> _WHAT YOU WILL DO_:
A picture-free, exact transcript of the entries below is required.

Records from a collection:

------

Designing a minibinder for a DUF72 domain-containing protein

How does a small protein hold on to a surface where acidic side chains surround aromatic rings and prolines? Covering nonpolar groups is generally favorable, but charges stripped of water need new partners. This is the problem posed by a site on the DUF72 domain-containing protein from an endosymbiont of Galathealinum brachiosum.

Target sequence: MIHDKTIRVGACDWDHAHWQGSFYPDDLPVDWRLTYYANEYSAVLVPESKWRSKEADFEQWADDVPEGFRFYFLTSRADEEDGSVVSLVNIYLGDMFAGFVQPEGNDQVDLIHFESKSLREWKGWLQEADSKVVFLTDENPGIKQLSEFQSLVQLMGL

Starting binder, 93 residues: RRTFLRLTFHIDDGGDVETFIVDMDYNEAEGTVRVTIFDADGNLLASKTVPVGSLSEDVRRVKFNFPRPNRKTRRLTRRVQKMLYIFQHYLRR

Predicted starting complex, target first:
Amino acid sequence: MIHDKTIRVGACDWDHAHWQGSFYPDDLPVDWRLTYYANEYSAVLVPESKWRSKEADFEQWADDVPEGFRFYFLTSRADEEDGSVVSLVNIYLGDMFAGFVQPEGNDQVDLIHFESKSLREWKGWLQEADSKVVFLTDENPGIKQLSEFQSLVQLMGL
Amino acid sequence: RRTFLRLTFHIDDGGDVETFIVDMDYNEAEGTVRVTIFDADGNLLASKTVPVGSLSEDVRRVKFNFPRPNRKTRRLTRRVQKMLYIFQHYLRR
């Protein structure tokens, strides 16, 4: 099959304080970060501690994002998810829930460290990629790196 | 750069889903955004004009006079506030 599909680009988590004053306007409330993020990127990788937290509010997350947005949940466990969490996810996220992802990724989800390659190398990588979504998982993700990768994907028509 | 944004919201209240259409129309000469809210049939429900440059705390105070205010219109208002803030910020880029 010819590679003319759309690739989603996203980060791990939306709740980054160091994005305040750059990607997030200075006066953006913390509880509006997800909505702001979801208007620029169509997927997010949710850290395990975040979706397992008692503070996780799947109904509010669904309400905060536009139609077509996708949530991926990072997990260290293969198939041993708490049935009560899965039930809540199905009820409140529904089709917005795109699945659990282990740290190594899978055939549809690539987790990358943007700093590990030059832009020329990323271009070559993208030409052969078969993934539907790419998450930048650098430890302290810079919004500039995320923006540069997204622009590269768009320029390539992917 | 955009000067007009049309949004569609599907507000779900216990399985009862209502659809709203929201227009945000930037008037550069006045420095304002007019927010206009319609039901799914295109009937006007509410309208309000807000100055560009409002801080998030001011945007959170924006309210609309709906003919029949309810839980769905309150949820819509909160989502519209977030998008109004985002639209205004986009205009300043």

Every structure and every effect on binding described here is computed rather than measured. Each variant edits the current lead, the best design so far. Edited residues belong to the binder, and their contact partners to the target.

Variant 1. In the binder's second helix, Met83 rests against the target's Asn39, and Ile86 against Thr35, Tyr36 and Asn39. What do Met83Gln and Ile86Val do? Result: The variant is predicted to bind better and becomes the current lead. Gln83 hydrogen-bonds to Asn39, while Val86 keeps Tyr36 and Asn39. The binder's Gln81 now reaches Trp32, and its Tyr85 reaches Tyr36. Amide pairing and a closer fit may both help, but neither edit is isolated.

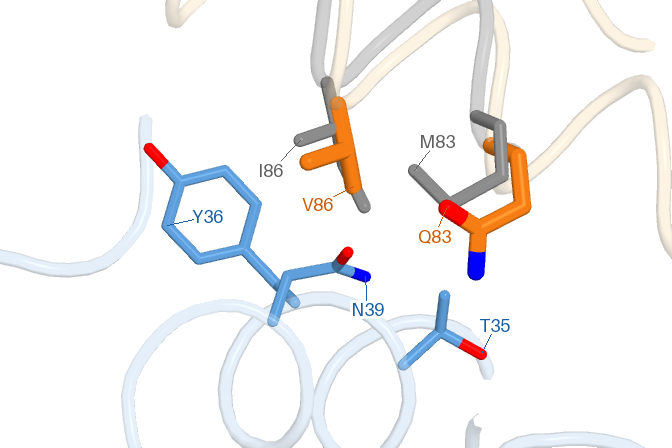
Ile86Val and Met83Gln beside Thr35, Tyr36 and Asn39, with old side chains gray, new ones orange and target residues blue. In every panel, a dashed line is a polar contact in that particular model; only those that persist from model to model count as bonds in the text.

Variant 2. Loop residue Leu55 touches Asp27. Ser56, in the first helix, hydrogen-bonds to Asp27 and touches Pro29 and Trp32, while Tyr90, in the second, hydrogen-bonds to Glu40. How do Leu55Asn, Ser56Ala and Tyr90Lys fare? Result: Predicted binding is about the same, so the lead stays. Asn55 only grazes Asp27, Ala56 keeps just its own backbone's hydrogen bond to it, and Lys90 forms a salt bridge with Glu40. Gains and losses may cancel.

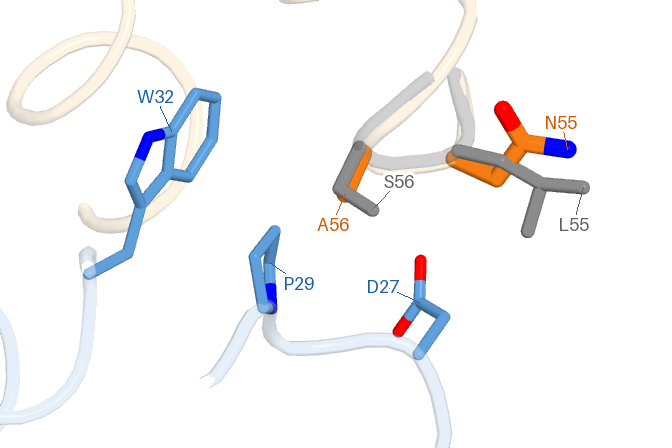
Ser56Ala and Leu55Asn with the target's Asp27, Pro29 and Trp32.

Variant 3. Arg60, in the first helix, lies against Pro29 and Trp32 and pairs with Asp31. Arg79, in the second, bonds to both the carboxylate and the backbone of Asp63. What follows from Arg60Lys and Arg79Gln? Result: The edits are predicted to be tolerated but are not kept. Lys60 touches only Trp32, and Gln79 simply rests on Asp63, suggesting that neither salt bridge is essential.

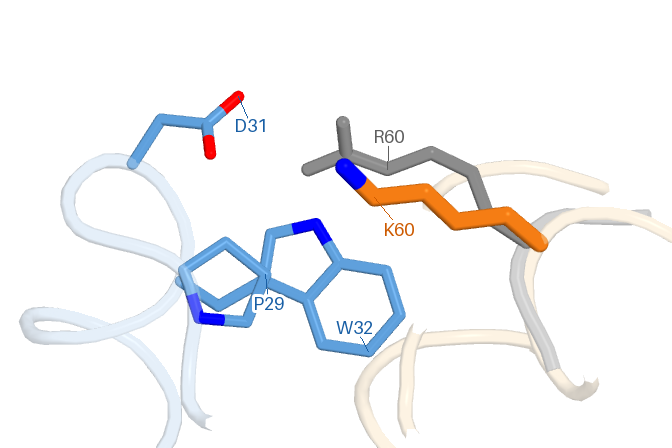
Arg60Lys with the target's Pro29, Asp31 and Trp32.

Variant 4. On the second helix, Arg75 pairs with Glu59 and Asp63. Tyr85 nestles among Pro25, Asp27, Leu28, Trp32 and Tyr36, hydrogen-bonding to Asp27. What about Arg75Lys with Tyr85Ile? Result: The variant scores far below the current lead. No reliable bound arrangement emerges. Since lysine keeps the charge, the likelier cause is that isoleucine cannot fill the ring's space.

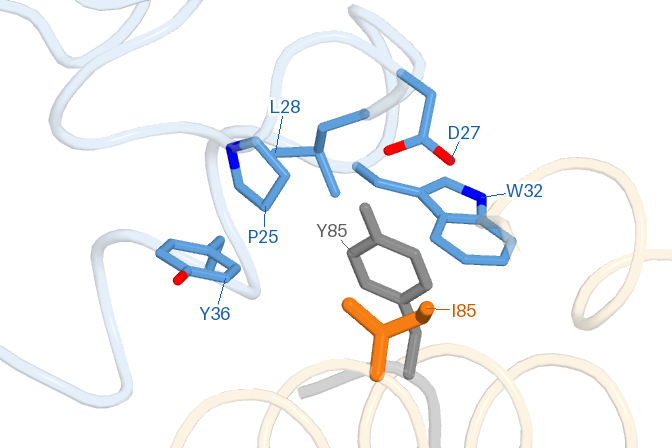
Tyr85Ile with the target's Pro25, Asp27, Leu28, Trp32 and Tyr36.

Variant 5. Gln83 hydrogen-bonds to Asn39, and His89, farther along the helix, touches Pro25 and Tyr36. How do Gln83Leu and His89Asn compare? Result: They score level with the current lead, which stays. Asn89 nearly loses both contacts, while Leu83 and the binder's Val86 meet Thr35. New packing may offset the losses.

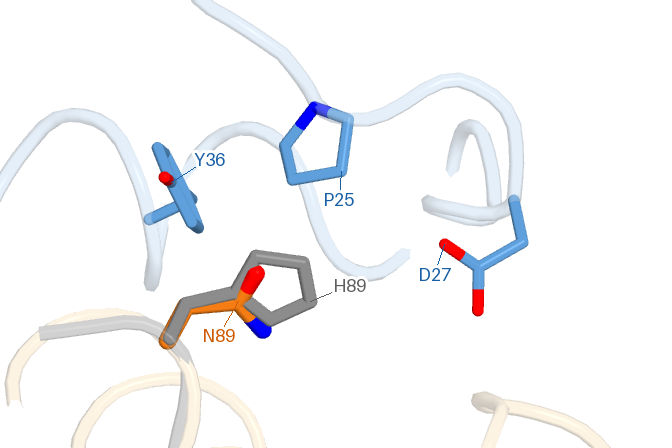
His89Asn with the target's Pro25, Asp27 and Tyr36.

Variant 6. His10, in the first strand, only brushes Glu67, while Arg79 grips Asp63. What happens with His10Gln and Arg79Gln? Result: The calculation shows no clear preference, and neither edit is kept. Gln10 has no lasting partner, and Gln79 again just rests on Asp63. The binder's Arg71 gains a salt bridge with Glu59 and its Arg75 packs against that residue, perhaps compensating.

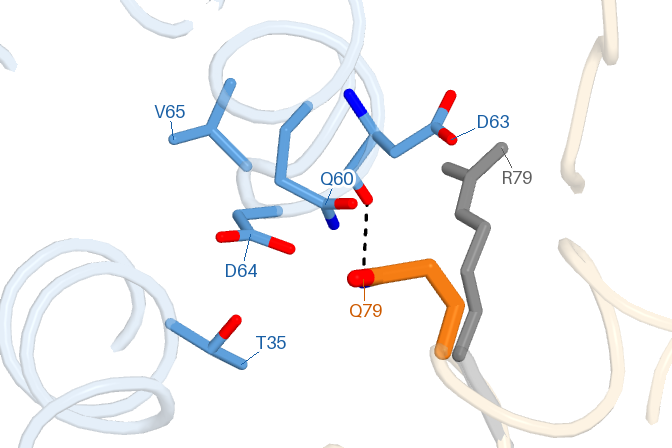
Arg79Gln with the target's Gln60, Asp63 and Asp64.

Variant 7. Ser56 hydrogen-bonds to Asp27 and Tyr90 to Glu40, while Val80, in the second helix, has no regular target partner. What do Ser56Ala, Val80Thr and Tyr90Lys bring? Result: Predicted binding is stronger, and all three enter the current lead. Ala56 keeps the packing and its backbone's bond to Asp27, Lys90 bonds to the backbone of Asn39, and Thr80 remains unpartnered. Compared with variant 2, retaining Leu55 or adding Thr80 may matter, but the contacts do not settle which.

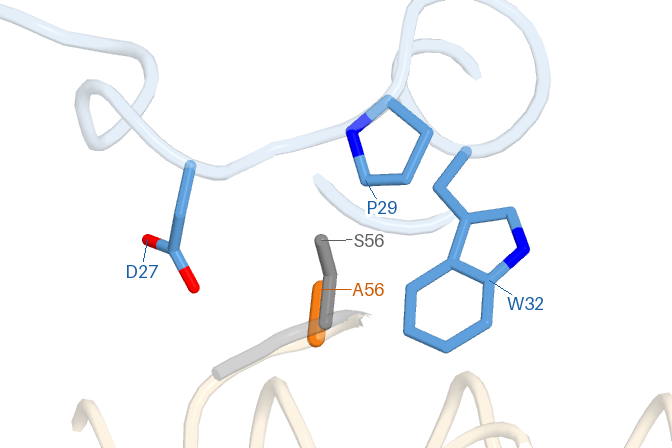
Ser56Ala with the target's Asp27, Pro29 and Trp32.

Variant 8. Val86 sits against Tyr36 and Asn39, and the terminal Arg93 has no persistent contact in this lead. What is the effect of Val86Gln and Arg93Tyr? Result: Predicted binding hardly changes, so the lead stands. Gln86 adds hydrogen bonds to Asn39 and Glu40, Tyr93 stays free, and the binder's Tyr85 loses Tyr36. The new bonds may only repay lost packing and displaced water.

------

> _ANSWER BOX_:
Designing a minibinder for a DUF72 domain-containing protein

How does a small protein hold on to a surface where acidic side chains surround aromatic rings and prolines? Covering nonpolar groups is generally favorable, but charges stripped of water need new partners. This is the problem posed by a site on the DUF72 domain-containing protein from an endosymbiont of Galathealinum brachiosum.

Target sequence: MIHDKTIRVGACDWDHAHWQGSFYPDDLPVDWRLTYYANEYSAVLVPESKWRSKEADFEQWADDVPEGFRFYFLTSRADEEDGSVVSLVNIYLGDMFAGFVQPEGNDQVDLIHFESKSLREWKGWLQEADSKVVFLTDENPGIKQLSEFQSLVQLMGL

Starting binder, 93 residues: RRTFLRLTFHIDDGGDVETFIVDMDYNEAEGTVRVTIFDADGNLLASKTVPVGSLSEDVRRVKFNFPRPNRKTRRLTRRVQKMLYIFQHYLRR

Predicted starting complex, target first:
Amino acid sequence: MIHDKTIRVGACDWDHAHWQGSFYPDDLPVDWRLTYYANEYSAVLVPESKWRSKEADFEQWADDVPEGFRFYFLTSRADEEDGSVVSLVNIYLGDMFAGFVQPEGNDQVDLIHFESKSLREWKGWLQEADSKVVFLTDENPGIKQLSEFQSLVQLMGL
Amino acid sequence: RRTFLRLTFHIDDGGDVETFIVDMDYNEAEGTVRVTIFDADGNLLASKTVPVGSLSEDVRRVKFNFPRPNRKTRRLTRRVQKMLYIFQHYLRR
């Protein structure tokens, strides 16, 4: 099959304080970060501690994002998810829930460290990629790196 | 750069889903955004004009006079506030 599909680009988590004053306007409330993020990127990788937290509010997350947005949940466990969490996810996220992802990724989800390659190398990588979504998982993700990768994907028509 | 944004919201209240259409129309000469809210049939429900440059705390105070205010219109208002803030910020880029 010819590679003319759309690739989603996203980060791990939306709740980054160091994005305040750059990607997030200075006066953006913390509880509006997800909505702001979801208007620029169509997927997010949710850290395990975040979706397992008692503070996780799947109904509010669904309400905060536009139609077509996708949530991926990072997990260290293969198939041993708490049935009560899965039930809540199905009820409140529904089709917005795109699945659990282990740290190594899978055939549809690539987790990358943007700093590990030059832009020329990323271009070559993208030409052969078969993934539907790419998450930048650098430890302290810079919004500039995320923006540069997204622009590269768009320029390539992917 | 955009000067007009049309949004569609599907507000779900216990399985009862209502659809709203929201227009945000930037008037550069006045420095304002007019927010206009319609039901799914295109009937006007509410309208309000807000100055560009409002801080998030001011945007959170924006309210609309709906003919029949309810839980769905309150949820819509909160989502519209977030998008109004985002639209205004986009205009300043």

Every structure and every effect on binding described here is computed rather than measured. Each variant edits the current lead, the best design so far. Edited residues belong to the binder, and their contact partners to the target.

Variant 1. In the binder's second helix, Met83 rests against the target's Asn39, and Ile86 against Thr35, Tyr36 and Asn39. What do Met83Gln and Ile86Val do? Result: The variant is predicted to bind better and becomes the current lead. Gln83 hydrogen-bonds to Asn39, while Val86 keeps Tyr36 and Asn39. The binder's Gln81 now reaches Trp32, and its Tyr85 reaches Tyr36. Amide pairing and a closer fit may both help, but neither edit is isolated.

Ile86Val and Met83Gln beside Thr35, Tyr36 and Asn39, with old side chains gray, new ones orange and target residues blue. In every panel, a dashed line is a polar contact in that particular model; only those that persist from model to model count as bonds in the text.

Variant 2. Loop residue Leu55 touches Asp27. Ser56, in the first helix, hydrogen-bonds to Asp27 and touches Pro29 and Trp32, while Tyr90, in the second, hydrogen-bonds to Glu40. How do Leu55Asn, Ser56Ala and Tyr90Lys fare? Result: Predicted binding is about the same, so the lead stays. Asn55 only grazes Asp27, Ala56 keeps just its own backbone's hydrogen bond to it, and Lys90 forms a salt bridge with Glu40. Gains and losses may cancel.

Ser56Ala and Leu55Asn with the target's Asp27, Pro29 and Trp32.

Variant 3. Arg60, in the first helix, lies against Pro29 and Trp32 and pairs with Asp31. Arg79, in the second, bonds to both the carboxylate and the backbone of Asp63. What follows from Arg60Lys and Arg79Gln? Result: The edits are predicted to be tolerated but are not kept. Lys60 touches only Trp32, and Gln79 simply rests on Asp63, suggesting that neither salt bridge is essential.

Arg60Lys with the target's Pro29, Asp31 and Trp32.

Variant 4. On the second helix, Arg75 pairs with Glu59 and Asp63. Tyr85 nestles among Pro25, Asp27, Leu28, Trp32 and Tyr36, hydrogen-bonding to Asp27. What about Arg75Lys with Tyr85Ile? Result: The variant scores far below the current lead. No reliable bound arrangement emerges. Since lysine keeps the charge, the likelier cause is that isoleucine cannot fill the ring's space.

Tyr85Ile with the target's Pro25, Asp27, Leu28, Trp32 and Tyr36.

Variant 5. Gln83 hydrogen-bonds to Asn39, and His89, farther along the helix, touches Pro25 and Tyr36. How do Gln83Leu and His89Asn compare? Result: They score level with the current lead, which stays. Asn89 nearly loses both contacts, while Leu83 and the binder's Val86 meet Thr35. New packing may offset the losses.

His89Asn with the target's Pro25, Asp27 and Tyr36.

Variant 6. His10, in the first strand, only brushes Glu67, while Arg79 grips Asp63. What happens with His10Gln and Arg79Gln? Result: The calculation shows no clear preference, and neither edit is kept. Gln10 has no lasting partner, and Gln79 again just rests on Asp63. The binder's Arg71 gains a salt bridge with Glu59 and its Arg75 packs against that residue, perhaps compensating.

Arg79Gln with the target's Gln60, Asp63 and Asp64.

Variant 7. Ser56 hydrogen-bonds to Asp27 and Tyr90 to Glu40, while Val80, in the second helix, has no regular target partner. What do Ser56Ala, Val80Thr and Tyr90Lys bring? Result: Predicted binding is stronger, and all three enter the current lead. Ala56 keeps the packing and its backbone's bond to Asp27, Lys90 bonds to the backbone of Asn39, and Thr80 remains unpartnered. Compared with variant 2, retaining Leu55 or adding Thr80 may matter, but the contacts do not settle which.

Ser56Ala with the target's Asp27, Pro29 and Trp32.

Variant 8. Val86 sits against Tyr36 and Asn39, and the terminal Arg93 has no persistent contact in this lead. What is the effect of Val86Gln and Arg93Tyr? Result: Predicted binding hardly changes, so the lead stands. Gln86 adds hydrogen bonds to Asn39 and Glu40, Tyr93 stays free, and the binder's Tyr85 loses Tyr36. The new bonds may only repay lost packing and displaced water.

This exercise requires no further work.